Task details: When you reach the line with "## The fifth helix and the tail" in the listing below, transcribe it and each line after it up to and including the line with "We begin with", exactly and with nothing else.

Information provided:
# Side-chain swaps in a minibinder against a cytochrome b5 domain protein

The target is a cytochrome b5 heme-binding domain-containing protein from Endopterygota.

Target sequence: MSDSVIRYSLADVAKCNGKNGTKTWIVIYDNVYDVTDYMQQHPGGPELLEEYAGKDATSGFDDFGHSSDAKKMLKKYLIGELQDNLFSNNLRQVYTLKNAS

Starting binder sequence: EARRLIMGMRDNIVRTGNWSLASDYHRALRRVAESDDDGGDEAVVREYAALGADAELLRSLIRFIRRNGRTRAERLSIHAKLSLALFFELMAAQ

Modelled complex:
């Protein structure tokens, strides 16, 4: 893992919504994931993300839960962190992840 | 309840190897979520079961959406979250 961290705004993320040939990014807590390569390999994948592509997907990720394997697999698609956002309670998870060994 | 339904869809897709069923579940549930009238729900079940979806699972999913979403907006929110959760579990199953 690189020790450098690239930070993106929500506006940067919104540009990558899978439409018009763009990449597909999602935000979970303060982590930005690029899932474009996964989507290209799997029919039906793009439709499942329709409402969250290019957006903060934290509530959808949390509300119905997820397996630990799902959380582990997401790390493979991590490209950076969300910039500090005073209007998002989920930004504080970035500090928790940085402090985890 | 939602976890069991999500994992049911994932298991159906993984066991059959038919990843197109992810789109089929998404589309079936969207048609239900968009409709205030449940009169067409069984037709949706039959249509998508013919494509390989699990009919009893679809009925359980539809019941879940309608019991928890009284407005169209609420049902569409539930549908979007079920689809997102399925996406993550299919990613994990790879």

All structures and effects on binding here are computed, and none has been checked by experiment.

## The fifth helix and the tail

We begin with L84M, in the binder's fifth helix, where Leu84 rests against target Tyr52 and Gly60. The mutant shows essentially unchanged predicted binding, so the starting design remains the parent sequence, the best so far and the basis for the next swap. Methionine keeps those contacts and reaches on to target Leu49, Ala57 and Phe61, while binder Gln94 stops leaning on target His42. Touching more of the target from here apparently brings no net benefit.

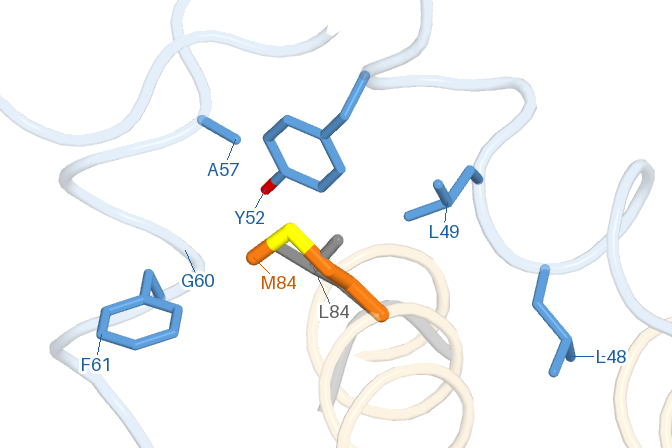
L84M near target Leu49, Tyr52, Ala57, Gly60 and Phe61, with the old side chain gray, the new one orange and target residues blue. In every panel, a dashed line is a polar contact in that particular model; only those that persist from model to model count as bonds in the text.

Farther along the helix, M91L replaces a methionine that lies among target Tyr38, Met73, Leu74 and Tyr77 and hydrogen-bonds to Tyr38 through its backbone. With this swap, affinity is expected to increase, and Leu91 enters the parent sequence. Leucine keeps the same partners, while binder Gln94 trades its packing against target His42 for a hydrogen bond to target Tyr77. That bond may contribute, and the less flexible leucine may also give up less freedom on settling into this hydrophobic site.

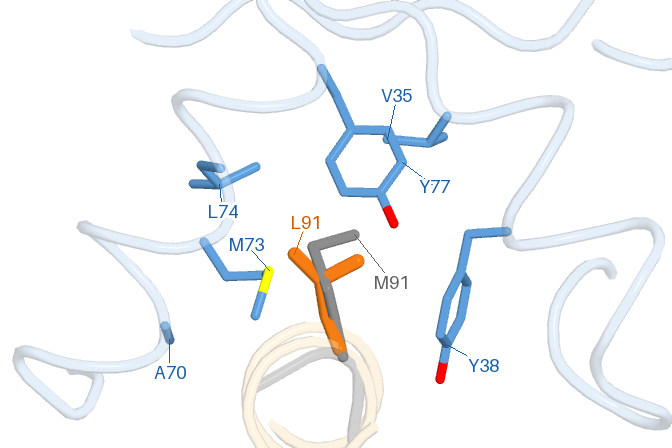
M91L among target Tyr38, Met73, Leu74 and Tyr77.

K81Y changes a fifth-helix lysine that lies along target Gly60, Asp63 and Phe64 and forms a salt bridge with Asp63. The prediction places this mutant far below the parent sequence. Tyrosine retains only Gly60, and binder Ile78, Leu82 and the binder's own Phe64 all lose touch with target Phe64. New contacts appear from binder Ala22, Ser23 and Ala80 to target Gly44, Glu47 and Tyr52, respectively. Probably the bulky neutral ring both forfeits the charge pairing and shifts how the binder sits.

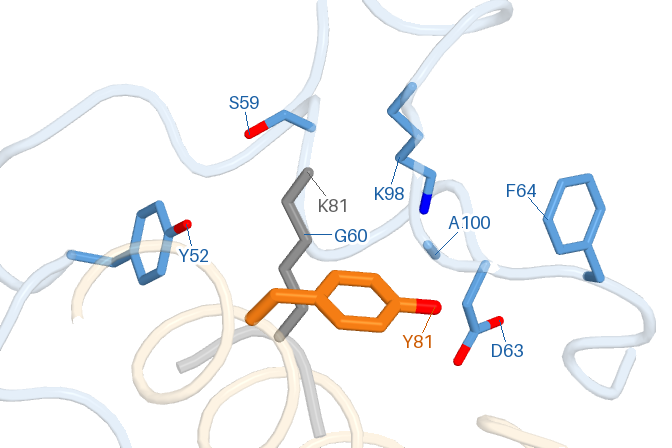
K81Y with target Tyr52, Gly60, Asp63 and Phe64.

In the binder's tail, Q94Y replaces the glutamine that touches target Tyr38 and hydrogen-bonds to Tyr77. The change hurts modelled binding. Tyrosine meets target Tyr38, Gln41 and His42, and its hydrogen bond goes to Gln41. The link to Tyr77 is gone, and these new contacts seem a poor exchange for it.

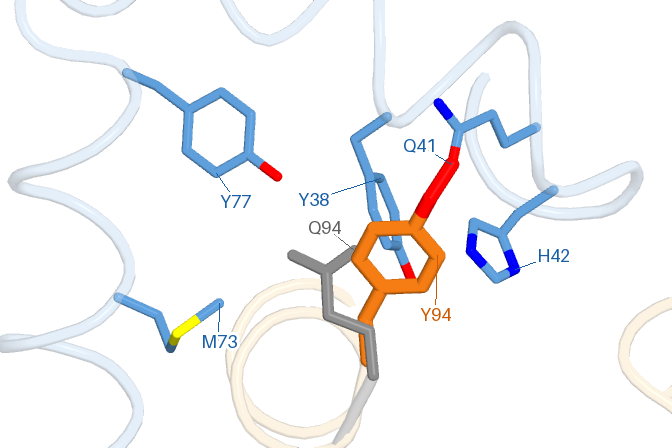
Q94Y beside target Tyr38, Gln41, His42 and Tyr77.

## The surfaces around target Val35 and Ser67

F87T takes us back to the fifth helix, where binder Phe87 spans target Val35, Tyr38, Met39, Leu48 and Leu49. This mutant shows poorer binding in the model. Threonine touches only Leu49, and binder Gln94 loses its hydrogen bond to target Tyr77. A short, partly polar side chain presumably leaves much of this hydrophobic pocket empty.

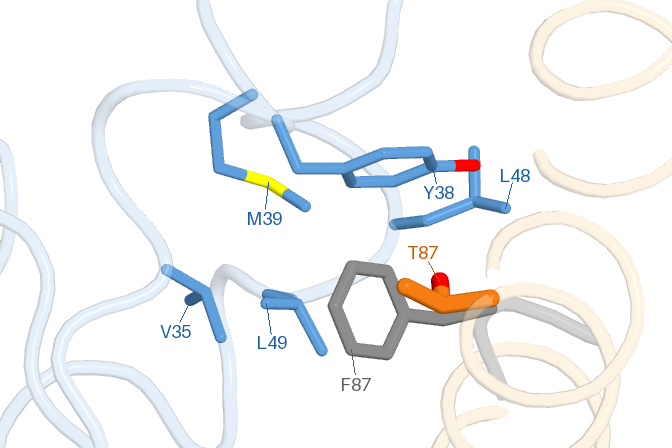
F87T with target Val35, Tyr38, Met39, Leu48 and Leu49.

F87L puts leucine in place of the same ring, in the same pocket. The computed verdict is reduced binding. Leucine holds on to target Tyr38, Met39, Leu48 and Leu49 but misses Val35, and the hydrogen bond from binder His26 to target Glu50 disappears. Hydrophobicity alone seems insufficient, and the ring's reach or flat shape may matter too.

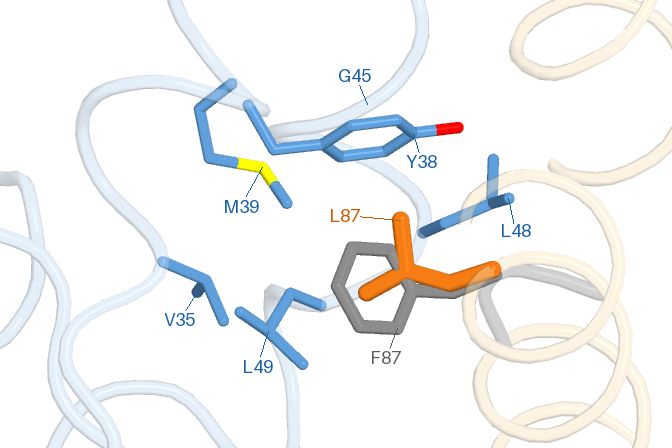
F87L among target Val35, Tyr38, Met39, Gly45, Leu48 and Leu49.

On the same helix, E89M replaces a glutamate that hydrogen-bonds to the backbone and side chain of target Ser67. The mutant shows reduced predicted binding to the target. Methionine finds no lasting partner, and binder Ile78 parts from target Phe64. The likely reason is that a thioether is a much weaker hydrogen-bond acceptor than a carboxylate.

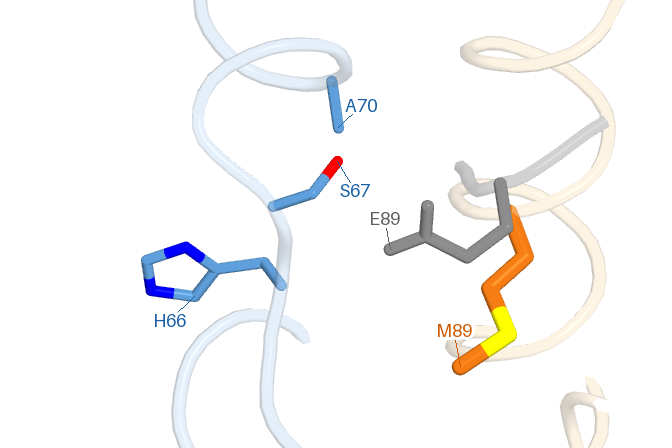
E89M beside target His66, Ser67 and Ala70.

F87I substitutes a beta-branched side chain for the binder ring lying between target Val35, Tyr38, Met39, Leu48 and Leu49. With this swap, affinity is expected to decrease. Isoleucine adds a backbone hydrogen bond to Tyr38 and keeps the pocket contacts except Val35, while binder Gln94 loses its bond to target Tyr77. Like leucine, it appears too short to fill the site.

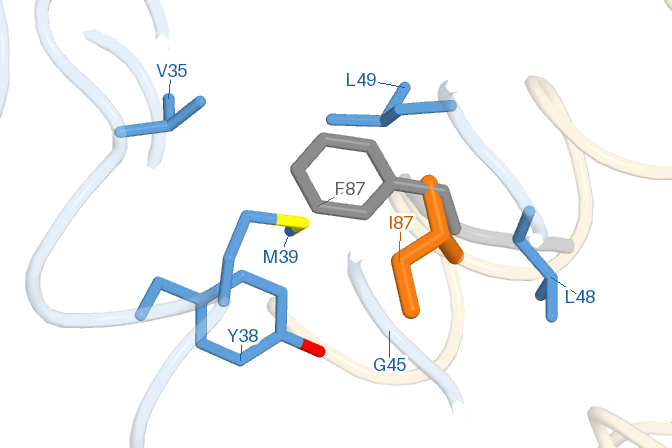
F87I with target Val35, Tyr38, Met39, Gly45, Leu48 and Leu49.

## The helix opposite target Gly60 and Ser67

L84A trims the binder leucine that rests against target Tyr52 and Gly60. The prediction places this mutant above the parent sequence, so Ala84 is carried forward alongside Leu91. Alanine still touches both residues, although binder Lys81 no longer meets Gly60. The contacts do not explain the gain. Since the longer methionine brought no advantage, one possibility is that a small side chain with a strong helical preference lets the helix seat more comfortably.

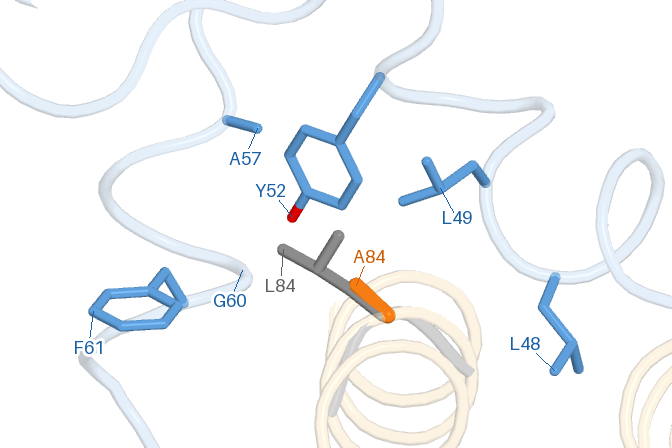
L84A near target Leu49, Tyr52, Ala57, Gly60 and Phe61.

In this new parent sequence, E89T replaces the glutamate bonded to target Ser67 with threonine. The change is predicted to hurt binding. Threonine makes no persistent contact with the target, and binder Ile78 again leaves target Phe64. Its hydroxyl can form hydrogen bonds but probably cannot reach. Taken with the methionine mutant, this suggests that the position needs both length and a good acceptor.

Answer below:
## The fifth helix and the tail

We begin with L84M, in the binder's fifth helix, where Leu84 rests against target Tyr52 and Gly60. The mutant shows essentially unchanged predicted binding, so the starting design remains the parent sequence, the best so far and the basis for the next swap. Methionine keeps those contacts and reaches on to target Leu49, Ala57 and Phe61, while binder Gln94 stops leaning on target His42. Touching more of the target from here apparently brings no net benefit.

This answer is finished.